What taxes? Income tax, consumption and sales taxes, gas tax, death duties, inheritance taxes, licenses for cars, boats and trailers. There are environmental taxes, property taxes, school taxes and taxes on energy. Unemployment insurance, health care taxes and user fees to make use of the public facilities our tax money originally built and pay to maintain and operate. It is an orgy of taxation that has even led the U.S. government to send out tax collection notices to citizens of other countries who while born in the United States have not lived, worked nor are citizens of that country. In other words, they become liable by accident of birth.


This unwarranted sense of entitlement now consumes so much of our tax money that the things it is supposed to pay for like infrastructure maintenance are increasingly underfunded. In Canada, healthcare and education consume almost 80% of every tax dollar leaving 20% to pay for everything else government does and to service the government debt.

In the end, though, it isn't about taxes it's about an attitude. Occupy protests corporate greed but doesn't recognize the same motivation in the demand for free university tuition. Everyone with a sense of entitlement can rationalize and justify why their cause, their organization, their union or their corporation should received financial support. We have become a society that expects someone else to fund our group and for someone else, usually government, to do something about all the other issues our society faces.

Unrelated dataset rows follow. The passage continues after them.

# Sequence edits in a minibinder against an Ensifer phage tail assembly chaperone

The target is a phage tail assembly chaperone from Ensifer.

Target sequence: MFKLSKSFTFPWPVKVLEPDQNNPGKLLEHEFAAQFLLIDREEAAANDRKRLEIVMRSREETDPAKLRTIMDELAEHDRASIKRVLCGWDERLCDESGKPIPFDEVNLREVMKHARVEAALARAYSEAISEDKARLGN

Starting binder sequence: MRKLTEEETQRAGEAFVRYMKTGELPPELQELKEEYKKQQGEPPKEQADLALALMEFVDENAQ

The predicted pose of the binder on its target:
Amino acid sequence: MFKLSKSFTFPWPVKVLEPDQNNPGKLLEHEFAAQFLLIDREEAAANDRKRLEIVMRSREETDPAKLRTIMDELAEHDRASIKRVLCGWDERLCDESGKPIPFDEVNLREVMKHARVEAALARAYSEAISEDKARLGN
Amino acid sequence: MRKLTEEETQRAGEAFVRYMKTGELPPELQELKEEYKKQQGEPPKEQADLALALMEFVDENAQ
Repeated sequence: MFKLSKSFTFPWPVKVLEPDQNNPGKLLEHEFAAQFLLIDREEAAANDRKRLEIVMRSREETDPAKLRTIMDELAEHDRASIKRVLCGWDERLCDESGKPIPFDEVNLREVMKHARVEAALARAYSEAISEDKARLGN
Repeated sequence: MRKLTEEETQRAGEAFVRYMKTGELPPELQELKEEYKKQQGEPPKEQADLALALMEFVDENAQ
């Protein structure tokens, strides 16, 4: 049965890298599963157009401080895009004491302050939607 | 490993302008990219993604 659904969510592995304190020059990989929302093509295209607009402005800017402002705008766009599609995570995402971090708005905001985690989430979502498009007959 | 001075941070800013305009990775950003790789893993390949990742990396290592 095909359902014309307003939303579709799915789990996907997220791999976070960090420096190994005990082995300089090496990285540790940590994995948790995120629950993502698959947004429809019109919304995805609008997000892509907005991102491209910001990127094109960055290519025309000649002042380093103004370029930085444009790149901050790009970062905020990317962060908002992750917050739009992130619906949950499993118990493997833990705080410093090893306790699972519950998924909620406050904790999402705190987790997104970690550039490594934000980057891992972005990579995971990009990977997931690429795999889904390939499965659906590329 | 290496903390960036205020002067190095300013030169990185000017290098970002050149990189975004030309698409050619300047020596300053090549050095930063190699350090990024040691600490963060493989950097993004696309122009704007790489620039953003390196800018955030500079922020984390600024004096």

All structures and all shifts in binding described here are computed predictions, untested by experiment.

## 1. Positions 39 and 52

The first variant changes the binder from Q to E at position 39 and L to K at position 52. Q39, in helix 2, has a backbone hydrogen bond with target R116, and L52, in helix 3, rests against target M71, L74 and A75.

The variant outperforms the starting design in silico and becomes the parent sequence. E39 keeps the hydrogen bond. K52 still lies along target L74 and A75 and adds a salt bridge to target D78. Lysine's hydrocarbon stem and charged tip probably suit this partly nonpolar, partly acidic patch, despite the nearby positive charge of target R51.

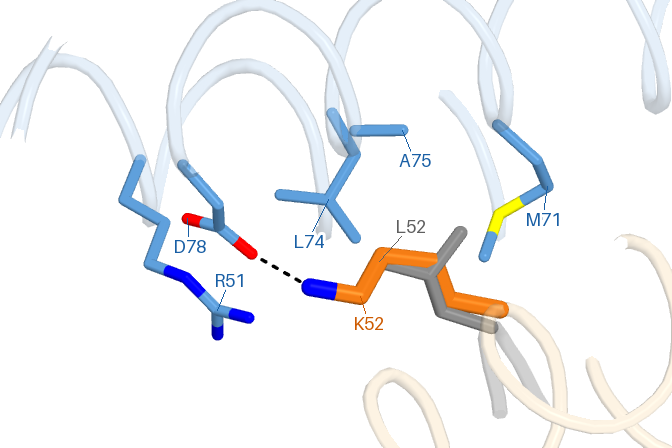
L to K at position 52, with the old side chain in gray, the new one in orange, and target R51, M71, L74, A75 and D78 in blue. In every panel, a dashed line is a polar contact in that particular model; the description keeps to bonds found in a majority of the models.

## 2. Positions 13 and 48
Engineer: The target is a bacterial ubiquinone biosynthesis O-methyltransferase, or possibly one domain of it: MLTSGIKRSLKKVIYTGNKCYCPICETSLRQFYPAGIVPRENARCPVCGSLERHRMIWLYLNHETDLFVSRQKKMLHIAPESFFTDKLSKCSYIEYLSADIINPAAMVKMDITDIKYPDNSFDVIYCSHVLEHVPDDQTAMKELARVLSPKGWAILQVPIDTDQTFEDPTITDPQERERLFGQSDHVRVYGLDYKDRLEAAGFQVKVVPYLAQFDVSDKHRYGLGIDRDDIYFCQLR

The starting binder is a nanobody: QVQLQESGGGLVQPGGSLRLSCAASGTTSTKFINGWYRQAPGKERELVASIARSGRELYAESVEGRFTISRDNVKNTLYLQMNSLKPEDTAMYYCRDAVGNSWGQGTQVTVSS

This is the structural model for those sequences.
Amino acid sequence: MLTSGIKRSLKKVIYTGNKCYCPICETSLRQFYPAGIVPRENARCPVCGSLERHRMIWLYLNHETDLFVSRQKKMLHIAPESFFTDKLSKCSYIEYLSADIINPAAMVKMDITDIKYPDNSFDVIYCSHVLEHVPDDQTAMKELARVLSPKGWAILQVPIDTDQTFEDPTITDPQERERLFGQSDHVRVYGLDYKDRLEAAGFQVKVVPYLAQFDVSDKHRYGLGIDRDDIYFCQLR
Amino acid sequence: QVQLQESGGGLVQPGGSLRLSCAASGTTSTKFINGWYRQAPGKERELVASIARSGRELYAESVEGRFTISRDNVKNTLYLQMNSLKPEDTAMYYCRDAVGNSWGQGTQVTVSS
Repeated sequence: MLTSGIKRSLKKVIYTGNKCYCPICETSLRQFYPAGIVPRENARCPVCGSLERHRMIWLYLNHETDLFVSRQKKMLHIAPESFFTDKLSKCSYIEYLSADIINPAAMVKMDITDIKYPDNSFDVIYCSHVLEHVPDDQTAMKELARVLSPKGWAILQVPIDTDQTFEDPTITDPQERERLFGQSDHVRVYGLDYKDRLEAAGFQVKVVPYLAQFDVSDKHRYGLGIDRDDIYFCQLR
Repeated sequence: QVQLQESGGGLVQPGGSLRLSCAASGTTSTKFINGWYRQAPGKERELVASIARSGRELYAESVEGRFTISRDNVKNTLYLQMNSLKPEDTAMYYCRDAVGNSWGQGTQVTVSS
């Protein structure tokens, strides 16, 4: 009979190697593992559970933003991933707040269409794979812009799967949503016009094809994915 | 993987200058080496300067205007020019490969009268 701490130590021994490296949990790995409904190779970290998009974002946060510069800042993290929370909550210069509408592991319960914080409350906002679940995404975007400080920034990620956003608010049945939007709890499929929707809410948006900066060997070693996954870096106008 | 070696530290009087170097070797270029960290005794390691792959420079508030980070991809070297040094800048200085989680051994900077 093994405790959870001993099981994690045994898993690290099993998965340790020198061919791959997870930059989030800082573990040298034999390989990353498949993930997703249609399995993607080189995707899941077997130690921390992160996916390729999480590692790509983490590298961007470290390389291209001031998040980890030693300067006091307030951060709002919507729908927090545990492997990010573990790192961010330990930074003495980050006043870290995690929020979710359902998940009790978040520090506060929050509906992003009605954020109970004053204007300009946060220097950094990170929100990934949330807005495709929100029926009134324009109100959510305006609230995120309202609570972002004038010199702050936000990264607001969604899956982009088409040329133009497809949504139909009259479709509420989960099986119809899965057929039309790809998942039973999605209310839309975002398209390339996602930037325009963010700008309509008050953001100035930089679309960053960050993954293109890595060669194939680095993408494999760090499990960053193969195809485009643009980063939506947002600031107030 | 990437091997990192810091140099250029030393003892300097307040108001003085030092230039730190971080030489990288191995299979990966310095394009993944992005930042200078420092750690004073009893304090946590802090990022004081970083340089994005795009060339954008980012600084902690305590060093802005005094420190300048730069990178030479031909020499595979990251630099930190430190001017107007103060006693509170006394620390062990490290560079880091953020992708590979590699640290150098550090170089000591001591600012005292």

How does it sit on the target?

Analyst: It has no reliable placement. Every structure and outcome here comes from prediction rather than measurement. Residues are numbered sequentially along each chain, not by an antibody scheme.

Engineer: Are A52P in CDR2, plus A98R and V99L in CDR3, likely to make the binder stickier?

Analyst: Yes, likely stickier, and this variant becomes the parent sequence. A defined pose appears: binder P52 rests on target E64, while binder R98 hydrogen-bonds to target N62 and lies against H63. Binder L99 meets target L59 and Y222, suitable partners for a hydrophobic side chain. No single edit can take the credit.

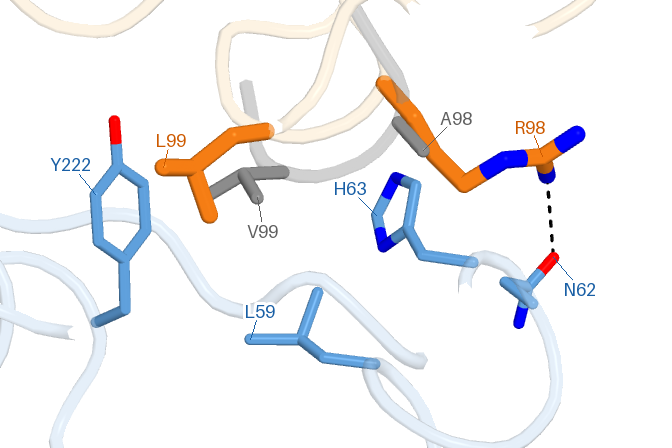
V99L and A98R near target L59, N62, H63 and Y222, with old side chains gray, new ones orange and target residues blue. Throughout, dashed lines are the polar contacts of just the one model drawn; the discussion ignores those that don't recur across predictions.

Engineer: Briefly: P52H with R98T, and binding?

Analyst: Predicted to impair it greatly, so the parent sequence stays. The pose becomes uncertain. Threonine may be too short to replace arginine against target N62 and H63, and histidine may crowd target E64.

Day after day, I see Occupy protesters decrying the poverty of the homeless even as some within their movement cause the squandering of millions of tax dollars as a result of their protest. I have asked some protesters what they intend to do about poverty but get no reply to the question. I watch corporations make huge donations to charity only to turn around and claim it as a tax deduction which means that in the end; you and I made that donation, not them. Across the country people attend charity events and galas paid for by the companies they work for only to have those same companies in turn declare it as a tax deduction. But in the end, someone always has to pay the bill. Truman said "the buck stops here" but he was wrong. The bill is presented to you and I and that is where the buck really stops.

Everybody talks about the poor and about unemployment and all of the other social problems we face but nobody wants to give up any of their tax advantage to correct or address those things. This past summer the Republicans and the Democrats couldn’t even agree on a combination of taxation and spending reductions to try and get the budget deficit under control. The democrats simply wanted to tax the rich and the Republicans simply refused to consider change to any of the tax benefits already being enjoyed by the privileged.

It’s an attitude that everybody must pay….except me and mine and the tragedy is that there really is enough wealth and opportunity in North America to make life better for everyone. There is no excuse for a child to go to bed hungry in our society and yet it happens. Is it the fault of the wealthy? Partly, but it is also the fault of all of us who put our own personal cause and self-interest ahead of everything and everyone else.

We live in an age where too many have an unwarranted sense of entitlement; the problem is that we can’t afford it any more. We can't afford the selfish attitude it has created and we can't afford the cost of that attitude anymore. Corporations defend capitalism but what happened in 2008 was corporate welfare. Entitlement is nothing more than welfare for the special interest and we have governments borrowing billions to pay for what too many consider their entitlement it becomes clear that we have lost our sense of values, our perspective and our ability to pay our own way.


We've been living on borrowed money and borrowed time for decades and the bill has come due.The rich didn't ruin our economy. Every one of us with an unwarranted sense of entitlement contributed to that and all the protests, political rhetoric and accusations across the political spectrum are not going to change that simple fact.